Годом позже тон сердит и враждебен. Дружеский арбитраж потерпел неудачу и Сен-Жюст стал официальным адвокатом Блеранкура в судебном преследовании.
Краткая записка, составленная им формальна, тщательно обоснована и для непрофессионала выглядит убедительной. Только однажды чувство социальной справедливости силой отвоевывает себе место (?) негодующе, через массу деталей; это единственное предложение показывает, как развилось общественное мнение во Франции в течении года:
. Таким образом, коммуна Блеранкура обнаружила себя изгнанной со своей собственности никакие другие права не гнали их, кроме прав силы; пахарь потерял половину своих стад; леса, не представляющие ценности и еле-еле растущие на камнях заменили пастбища, канавы выкопанные кругом этих лесов, должны предотвратить подход законного владельца, которого деспотизм оторвал от его собственных земель; богатейший из жителей был также самым жадным, самым грубым, наименее великодушным, он сократил плантации, отменил право свободного прохода, презирал сельское хозяйство и, когда правление законов оживило надежды местных жителей, были испробованы тысячи уловок, чтобы испугать и обмануть их; он предлагал 3000 франков за плантации, стоимость которых 12000 .
Итак, как писатель, гражданин-солдат, городской юрист, этот человек достиг большего уважения своих товарищей.
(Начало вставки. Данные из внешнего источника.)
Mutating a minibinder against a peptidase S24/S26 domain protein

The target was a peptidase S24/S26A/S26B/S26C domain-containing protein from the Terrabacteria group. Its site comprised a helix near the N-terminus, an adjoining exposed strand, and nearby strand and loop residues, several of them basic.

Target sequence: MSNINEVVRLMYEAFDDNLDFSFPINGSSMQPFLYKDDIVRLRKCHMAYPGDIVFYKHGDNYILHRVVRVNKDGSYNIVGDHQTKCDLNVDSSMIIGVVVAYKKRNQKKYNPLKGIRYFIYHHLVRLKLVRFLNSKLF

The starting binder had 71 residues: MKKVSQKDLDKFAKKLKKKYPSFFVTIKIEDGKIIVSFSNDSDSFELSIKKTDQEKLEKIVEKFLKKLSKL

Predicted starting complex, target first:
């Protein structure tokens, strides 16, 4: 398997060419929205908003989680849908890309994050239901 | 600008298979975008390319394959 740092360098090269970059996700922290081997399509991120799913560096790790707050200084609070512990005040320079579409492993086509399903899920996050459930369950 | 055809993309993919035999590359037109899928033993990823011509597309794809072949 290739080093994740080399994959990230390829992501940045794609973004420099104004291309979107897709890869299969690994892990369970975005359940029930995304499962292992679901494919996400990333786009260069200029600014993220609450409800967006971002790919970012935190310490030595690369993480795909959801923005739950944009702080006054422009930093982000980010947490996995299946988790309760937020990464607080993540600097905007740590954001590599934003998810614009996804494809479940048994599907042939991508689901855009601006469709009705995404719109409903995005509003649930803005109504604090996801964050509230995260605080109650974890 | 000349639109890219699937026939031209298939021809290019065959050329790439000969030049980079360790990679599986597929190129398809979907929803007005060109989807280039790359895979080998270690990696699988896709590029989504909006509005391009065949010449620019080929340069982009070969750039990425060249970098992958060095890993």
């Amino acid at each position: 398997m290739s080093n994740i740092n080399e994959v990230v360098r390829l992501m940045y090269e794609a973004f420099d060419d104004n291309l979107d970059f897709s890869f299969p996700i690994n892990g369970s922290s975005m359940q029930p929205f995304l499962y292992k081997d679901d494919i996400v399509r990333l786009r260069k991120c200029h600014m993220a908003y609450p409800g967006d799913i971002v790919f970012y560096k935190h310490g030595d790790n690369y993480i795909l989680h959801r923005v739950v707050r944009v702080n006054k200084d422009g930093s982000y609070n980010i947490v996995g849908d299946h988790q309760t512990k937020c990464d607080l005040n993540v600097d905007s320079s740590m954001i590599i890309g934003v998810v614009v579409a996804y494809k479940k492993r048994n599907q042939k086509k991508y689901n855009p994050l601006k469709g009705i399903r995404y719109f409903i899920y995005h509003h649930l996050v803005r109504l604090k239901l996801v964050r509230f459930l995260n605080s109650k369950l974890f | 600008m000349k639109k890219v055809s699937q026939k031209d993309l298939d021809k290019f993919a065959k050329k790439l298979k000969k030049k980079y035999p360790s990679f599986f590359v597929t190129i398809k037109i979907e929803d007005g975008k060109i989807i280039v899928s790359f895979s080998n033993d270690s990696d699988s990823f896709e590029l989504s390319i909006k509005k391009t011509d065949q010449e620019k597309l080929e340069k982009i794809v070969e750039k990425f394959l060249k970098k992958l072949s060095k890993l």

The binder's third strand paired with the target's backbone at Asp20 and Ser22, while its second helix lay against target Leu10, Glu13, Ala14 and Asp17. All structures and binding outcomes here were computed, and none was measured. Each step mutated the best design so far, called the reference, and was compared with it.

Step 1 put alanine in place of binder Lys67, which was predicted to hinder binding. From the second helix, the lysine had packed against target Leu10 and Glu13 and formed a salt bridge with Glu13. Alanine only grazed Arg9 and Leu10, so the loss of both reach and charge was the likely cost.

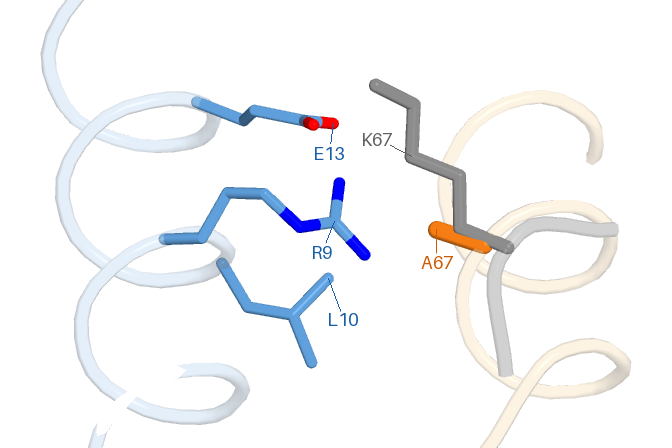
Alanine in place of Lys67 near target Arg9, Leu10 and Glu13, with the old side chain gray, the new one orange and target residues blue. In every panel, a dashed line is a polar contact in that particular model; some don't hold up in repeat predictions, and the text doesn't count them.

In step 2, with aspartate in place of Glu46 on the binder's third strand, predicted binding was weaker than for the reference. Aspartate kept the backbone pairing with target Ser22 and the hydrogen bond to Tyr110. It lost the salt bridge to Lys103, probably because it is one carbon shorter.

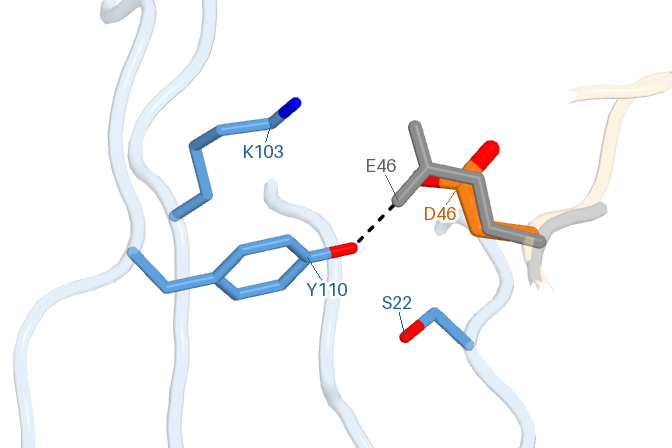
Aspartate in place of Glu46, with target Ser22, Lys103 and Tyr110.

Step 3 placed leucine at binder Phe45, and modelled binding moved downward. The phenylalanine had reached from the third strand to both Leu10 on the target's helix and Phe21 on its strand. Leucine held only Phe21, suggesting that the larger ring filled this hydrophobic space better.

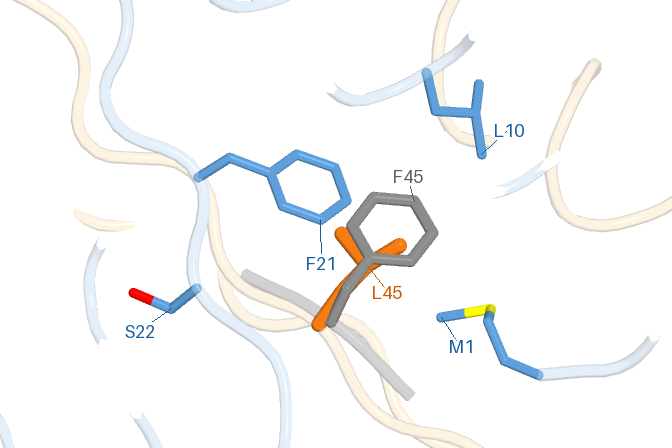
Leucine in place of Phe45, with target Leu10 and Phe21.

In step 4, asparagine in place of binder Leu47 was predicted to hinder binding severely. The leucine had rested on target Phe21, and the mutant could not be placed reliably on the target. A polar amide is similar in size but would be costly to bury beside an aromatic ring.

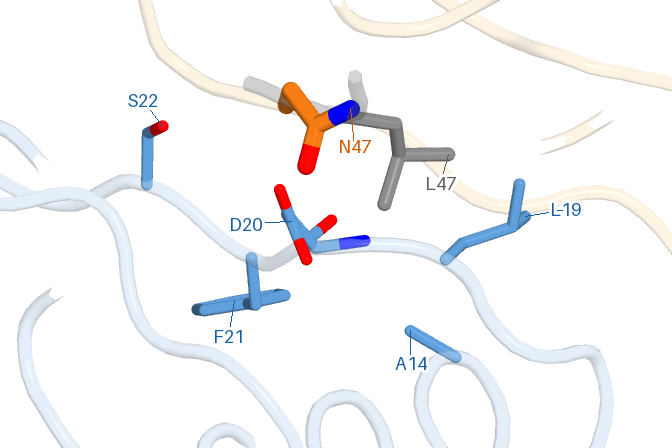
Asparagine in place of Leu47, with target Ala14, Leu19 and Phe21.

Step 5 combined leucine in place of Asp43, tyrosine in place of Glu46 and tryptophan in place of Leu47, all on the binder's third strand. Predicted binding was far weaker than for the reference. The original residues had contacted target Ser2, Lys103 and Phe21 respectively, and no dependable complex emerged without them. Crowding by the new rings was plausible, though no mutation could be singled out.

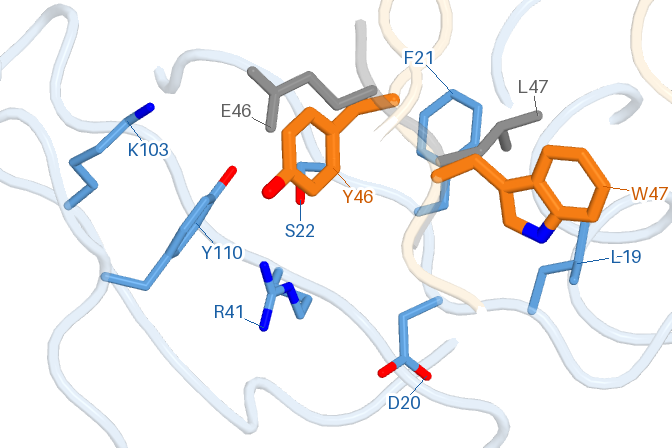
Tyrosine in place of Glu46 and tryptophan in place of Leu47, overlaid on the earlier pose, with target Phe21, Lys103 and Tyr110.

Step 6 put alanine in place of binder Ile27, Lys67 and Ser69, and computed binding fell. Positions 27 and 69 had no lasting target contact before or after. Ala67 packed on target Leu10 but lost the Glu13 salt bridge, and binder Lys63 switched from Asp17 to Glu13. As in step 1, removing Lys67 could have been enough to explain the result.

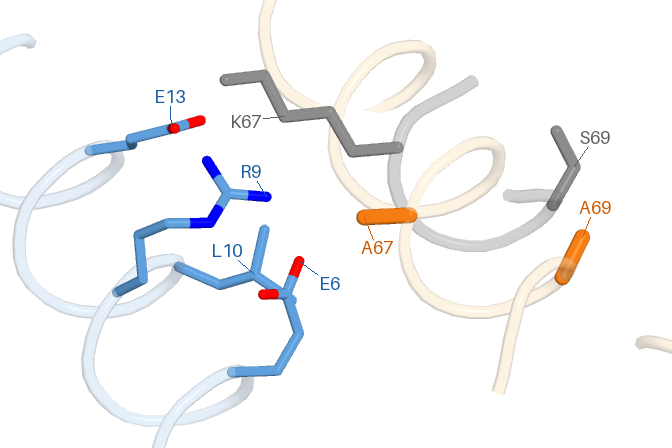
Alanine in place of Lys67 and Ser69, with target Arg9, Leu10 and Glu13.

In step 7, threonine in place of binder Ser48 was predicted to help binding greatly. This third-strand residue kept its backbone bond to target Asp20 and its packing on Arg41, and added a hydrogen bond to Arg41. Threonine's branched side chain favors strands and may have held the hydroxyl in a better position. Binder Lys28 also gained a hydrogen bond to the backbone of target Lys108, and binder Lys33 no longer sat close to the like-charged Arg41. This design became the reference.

Некоторые не любили его, другие завидовали, большинство следовало за ним. Он стал, бесспорно, местным лидером, несмотря на то, что он был так юн. Время, казалось, оперило его крылья для долгого полета. Должно было быть новое Собрание и в минуту донкихотского бескорыстия старое Собрание постановило, что ни один из его членов не может быть избранным вновь. Тут был шанс для новых людей.